スコットランドの歴史を語る上で、欠かせない出来事がある。1746年、スコットランド・ハイランド地方のインヴァネス近郊にあるカロデンムーアで起こった「カロデンの戦い」。英国政府軍が、スコットランド・ジャコバイト軍の反乱を鎮圧し、長く激しい戦闘に終止符を打った。しかし、その後もなおスコットランド人の心に傷痕を残すことになる……。
それから250年後、戦いの地に近いグレンモーレンジ蒸留所からその名も「ザ・カロデン・ボトル」がリリースされた。その頃、毎年スコットランドへ訪れていた大川貴正さんは、現地で発売情報を耳にする。
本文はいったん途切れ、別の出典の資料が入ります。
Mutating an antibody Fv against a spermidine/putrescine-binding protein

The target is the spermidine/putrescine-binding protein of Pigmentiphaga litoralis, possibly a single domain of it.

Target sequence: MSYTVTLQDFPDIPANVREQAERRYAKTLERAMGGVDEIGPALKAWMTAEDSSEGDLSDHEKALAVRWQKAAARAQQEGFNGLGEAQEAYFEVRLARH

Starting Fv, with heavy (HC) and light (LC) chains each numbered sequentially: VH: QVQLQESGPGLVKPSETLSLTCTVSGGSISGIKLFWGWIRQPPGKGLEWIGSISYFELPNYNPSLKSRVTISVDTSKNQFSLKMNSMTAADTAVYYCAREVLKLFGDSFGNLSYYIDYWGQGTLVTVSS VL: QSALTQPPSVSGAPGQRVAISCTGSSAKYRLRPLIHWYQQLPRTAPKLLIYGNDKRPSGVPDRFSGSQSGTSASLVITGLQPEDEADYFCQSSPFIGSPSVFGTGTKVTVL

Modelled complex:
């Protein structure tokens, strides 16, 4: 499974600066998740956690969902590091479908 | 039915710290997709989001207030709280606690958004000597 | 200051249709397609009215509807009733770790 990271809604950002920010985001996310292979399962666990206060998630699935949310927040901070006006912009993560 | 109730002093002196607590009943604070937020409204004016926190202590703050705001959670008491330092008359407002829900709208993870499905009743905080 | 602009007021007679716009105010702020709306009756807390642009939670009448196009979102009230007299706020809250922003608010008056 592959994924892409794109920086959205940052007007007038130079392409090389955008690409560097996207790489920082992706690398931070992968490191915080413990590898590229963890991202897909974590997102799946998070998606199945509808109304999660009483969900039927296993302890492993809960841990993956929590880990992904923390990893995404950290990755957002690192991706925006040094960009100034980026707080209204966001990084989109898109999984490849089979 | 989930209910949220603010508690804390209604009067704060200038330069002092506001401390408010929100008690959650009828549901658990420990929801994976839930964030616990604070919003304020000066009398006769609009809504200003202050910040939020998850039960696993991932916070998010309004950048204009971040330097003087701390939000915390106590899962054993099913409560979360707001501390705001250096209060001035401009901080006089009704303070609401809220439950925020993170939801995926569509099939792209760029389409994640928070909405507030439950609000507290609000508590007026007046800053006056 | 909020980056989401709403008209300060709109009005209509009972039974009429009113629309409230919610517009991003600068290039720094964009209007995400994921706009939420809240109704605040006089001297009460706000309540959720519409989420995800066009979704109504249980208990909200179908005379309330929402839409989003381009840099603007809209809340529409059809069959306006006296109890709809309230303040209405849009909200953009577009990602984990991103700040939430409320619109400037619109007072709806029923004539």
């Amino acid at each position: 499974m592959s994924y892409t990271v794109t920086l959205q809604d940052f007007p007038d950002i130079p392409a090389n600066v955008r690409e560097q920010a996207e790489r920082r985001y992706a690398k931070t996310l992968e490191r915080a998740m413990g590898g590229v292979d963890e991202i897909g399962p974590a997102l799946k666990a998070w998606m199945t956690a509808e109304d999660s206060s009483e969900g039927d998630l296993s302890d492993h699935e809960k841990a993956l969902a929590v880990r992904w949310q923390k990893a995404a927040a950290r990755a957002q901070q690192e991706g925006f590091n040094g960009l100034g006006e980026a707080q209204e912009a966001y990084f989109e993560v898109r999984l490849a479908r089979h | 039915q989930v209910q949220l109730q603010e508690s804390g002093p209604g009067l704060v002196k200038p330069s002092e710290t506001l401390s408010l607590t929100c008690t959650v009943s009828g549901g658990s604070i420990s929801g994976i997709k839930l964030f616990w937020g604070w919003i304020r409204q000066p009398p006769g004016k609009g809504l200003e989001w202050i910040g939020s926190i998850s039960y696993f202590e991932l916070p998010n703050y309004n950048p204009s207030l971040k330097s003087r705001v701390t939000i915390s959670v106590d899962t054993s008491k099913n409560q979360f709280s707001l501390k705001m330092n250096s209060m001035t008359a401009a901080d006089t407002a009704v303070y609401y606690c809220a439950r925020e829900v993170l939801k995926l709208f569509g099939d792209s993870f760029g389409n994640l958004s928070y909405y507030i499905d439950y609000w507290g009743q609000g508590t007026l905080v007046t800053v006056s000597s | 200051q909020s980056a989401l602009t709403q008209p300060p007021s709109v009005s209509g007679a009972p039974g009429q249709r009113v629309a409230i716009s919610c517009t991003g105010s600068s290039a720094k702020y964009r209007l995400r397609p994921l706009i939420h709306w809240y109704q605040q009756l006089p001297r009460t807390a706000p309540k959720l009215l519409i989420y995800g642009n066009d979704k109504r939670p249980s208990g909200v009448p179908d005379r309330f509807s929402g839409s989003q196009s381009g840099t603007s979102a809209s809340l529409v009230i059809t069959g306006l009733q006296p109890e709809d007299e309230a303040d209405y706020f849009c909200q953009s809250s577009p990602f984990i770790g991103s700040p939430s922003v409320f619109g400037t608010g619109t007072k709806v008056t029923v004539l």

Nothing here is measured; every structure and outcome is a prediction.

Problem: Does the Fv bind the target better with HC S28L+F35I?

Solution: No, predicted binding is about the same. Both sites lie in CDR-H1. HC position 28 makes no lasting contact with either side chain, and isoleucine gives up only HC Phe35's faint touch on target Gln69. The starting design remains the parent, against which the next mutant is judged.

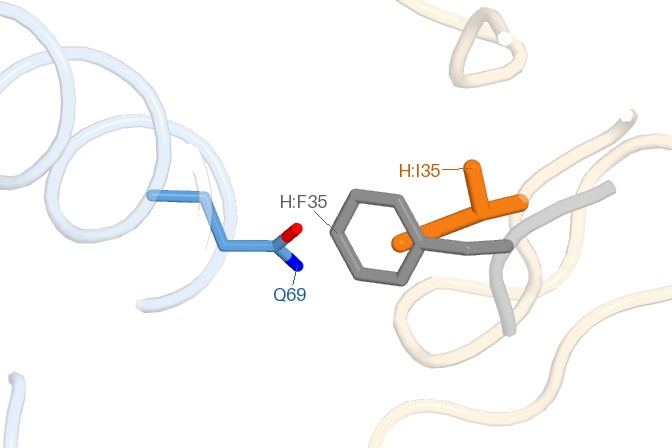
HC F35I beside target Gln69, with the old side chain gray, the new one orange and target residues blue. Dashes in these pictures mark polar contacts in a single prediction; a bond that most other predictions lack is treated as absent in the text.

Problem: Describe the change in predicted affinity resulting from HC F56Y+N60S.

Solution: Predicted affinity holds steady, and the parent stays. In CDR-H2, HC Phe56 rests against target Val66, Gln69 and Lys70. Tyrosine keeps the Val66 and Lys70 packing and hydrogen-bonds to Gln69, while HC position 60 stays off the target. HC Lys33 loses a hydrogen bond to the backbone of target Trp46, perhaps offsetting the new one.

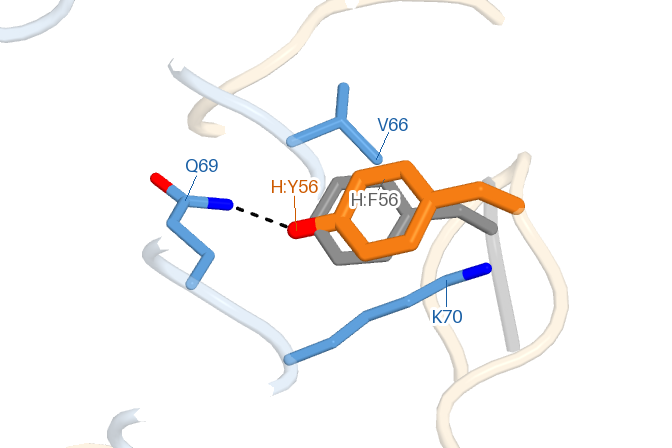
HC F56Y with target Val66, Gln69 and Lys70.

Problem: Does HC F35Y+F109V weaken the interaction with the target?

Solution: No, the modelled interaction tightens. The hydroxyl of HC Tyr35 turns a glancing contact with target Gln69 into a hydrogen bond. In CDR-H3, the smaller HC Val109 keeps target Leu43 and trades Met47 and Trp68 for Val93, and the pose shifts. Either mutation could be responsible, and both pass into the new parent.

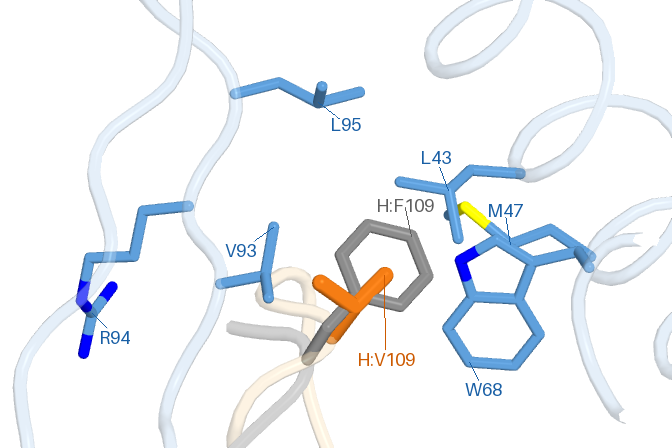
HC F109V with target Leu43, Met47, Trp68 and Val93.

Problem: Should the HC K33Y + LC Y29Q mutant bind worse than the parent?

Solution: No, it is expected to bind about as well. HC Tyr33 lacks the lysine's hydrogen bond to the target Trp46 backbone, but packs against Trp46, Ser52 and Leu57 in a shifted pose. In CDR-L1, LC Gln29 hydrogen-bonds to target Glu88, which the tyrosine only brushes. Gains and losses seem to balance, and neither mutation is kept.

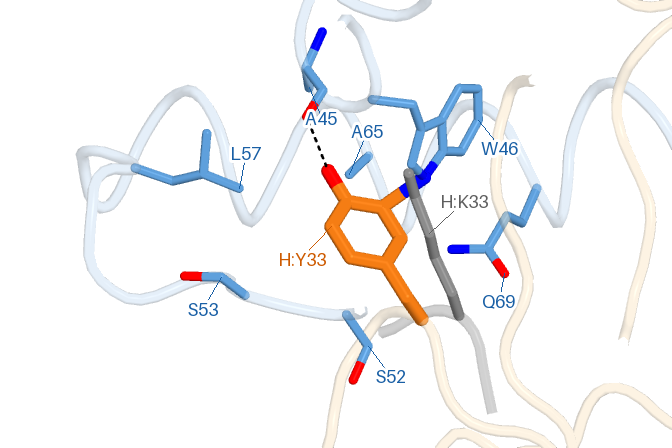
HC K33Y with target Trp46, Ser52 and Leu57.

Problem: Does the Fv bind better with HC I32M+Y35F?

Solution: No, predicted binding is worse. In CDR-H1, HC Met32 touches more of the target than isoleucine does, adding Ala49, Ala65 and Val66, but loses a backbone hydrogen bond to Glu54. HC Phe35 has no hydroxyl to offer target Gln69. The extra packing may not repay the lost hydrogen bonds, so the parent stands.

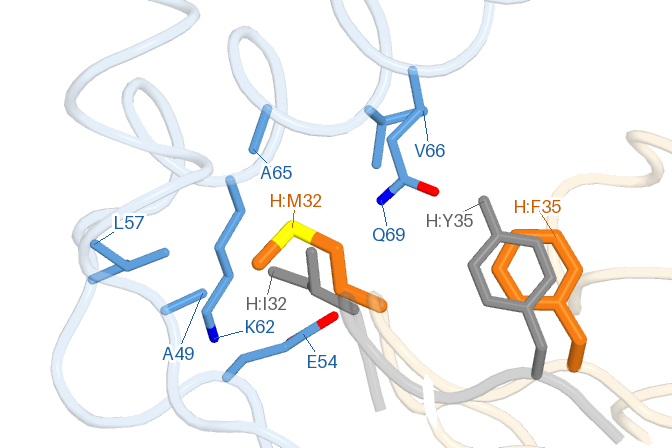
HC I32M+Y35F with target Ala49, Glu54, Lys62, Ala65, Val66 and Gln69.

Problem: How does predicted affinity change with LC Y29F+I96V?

「帰国してから入手しましたが、すぐに売り切れましてね。翌年は、現地で購入しました。グレンモーレンジにはないピーティさがあって、とてもフルーティで抜群に美味しかったです。スコットランドの史実をモチーフにした企画も素晴らしい。ボトルネックが少し曲がっているのもいいでしょう?」
カロデンの戦いにおいて、スコットランドの司令官だったチャールズ・エドワード・スチュアートが司令部を置いた家にあったといわれるボトルのレプリカ。どのような思いで、造り手はこれを再現したのだろうか。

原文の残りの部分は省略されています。